Extracted records:

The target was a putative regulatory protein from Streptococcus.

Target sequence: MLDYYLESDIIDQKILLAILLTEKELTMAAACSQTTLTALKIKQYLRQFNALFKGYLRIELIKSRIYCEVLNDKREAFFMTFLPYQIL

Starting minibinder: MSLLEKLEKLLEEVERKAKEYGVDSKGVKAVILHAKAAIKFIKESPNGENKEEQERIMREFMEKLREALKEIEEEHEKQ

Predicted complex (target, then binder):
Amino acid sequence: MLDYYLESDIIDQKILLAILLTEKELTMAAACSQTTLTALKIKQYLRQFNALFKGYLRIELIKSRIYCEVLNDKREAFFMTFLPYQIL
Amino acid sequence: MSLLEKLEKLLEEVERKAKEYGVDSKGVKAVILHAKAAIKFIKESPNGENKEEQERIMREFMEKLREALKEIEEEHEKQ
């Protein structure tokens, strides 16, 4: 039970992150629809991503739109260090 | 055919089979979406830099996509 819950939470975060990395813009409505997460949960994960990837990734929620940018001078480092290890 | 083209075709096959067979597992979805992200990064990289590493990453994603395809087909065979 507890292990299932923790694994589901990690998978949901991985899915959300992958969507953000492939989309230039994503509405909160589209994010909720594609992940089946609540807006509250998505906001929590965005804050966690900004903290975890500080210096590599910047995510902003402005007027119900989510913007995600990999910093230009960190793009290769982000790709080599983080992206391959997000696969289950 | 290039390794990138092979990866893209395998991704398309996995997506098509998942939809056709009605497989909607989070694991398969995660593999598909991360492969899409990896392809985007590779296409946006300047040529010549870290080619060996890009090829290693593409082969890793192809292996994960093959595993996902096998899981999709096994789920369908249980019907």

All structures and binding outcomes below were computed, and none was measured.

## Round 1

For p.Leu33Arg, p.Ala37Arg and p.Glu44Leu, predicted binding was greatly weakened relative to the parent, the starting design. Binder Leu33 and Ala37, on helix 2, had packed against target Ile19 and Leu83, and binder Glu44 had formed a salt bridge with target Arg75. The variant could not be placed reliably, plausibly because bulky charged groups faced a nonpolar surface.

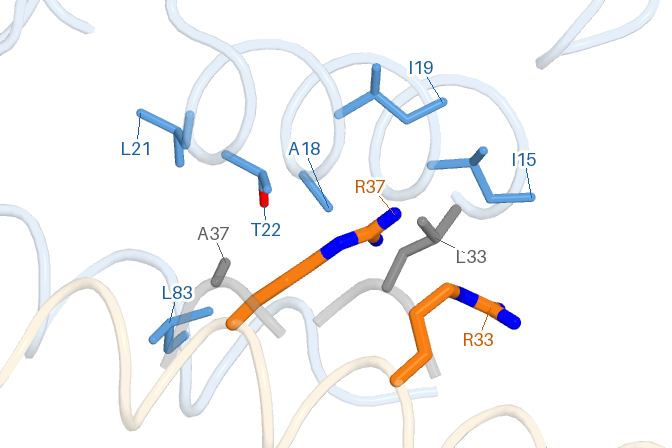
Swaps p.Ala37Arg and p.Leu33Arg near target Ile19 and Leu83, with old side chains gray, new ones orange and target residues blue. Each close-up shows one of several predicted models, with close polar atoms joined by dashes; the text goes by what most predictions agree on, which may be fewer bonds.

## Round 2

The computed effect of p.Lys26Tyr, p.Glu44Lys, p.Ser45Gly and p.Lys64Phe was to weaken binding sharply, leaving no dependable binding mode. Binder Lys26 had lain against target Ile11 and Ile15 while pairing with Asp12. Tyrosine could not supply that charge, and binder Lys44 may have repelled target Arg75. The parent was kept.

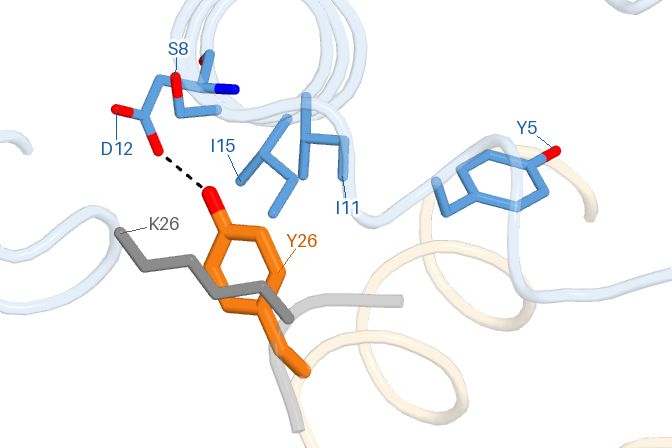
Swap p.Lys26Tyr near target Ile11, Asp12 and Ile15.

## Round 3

_TASK PROMPT_. Retype the records in full. Do not carry over the images.

_TASK RESULT_.
The target was a putative regulatory protein from Streptococcus.

Target sequence: MLDYYLESDIIDQKILLAILLTEKELTMAAACSQTTLTALKIKQYLRQFNALFKGYLRIELIKSRIYCEVLNDKREAFFMTFLPYQIL

Starting minibinder: MSLLEKLEKLLEEVERKAKEYGVDSKGVKAVILHAKAAIKFIKESPNGENKEEQERIMREFMEKLREALKEIEEEHEKQ

Predicted complex (target, then binder):
Amino acid sequence: MLDYYLESDIIDQKILLAILLTEKELTMAAACSQTTLTALKIKQYLRQFNALFKGYLRIELIKSRIYCEVLNDKREAFFMTFLPYQIL
Amino acid sequence: MSLLEKLEKLLEEVERKAKEYGVDSKGVKAVILHAKAAIKFIKESPNGENKEEQERIMREFMEKLREALKEIEEEHEKQ
């Protein structure tokens, strides 16, 4: 039970992150629809991503739109260090 | 055919089979979406830099996509 819950939470975060990395813009409505997460949960994960990837990734929620940018001078480092290890 | 083209075709096959067979597992979805992200990064990289590493990453994603395809087909065979 507890292990299932923790694994589901990690998978949901991985899915959300992958969507953000492939989309230039994503509405909160589209994010909720594609992940089946609540807006509250998505906001929590965005804050966690900004903290975890500080210096590599910047995510902003402005007027119900989510913007995600990999910093230009960190793009290769982000790709080599983080992206391959997000696969289950 | 290039390794990138092979990866893209395998991704398309996995997506098509998942939809056709009605497989909607989070694991398969995660593999598909991360492969899409990896392809985007590779296409946006300047040529010549870290080619060996890009090829290693593409082969890793192809292996994960093959595993996902096998899981999709096994789920369908249980019907």

All structures and binding outcomes below were computed, and none was measured.

## Round 1

For p.Leu33Arg, p.Ala37Arg and p.Glu44Leu, predicted binding was greatly weakened relative to the parent, the starting design. Binder Leu33 and Ala37, on helix 2, had packed against target Ile19 and Leu83, and binder Glu44 had formed a salt bridge with target Arg75. The variant could not be placed reliably, plausibly because bulky charged groups faced a nonpolar surface.

Swaps p.Ala37Arg and p.Leu33Arg near target Ile19 and Leu83, with old side chains gray, new ones orange and target residues blue. Each close-up shows one of several predicted models, with close polar atoms joined by dashes; the text goes by what most predictions agree on, which may be fewer bonds.

## Round 2

The computed effect of p.Lys26Tyr, p.Glu44Lys, p.Ser45Gly and p.Lys64Phe was to weaken binding sharply, leaving no dependable binding mode. Binder Lys26 had lain against target Ile11 and Ile15 while pairing with Asp12. Tyrosine could not supply that charge, and binder Lys44 may have repelled target Arg75. The parent was kept.

Swap p.Lys26Tyr near target Ile11, Asp12 and Ile15.

## Round 3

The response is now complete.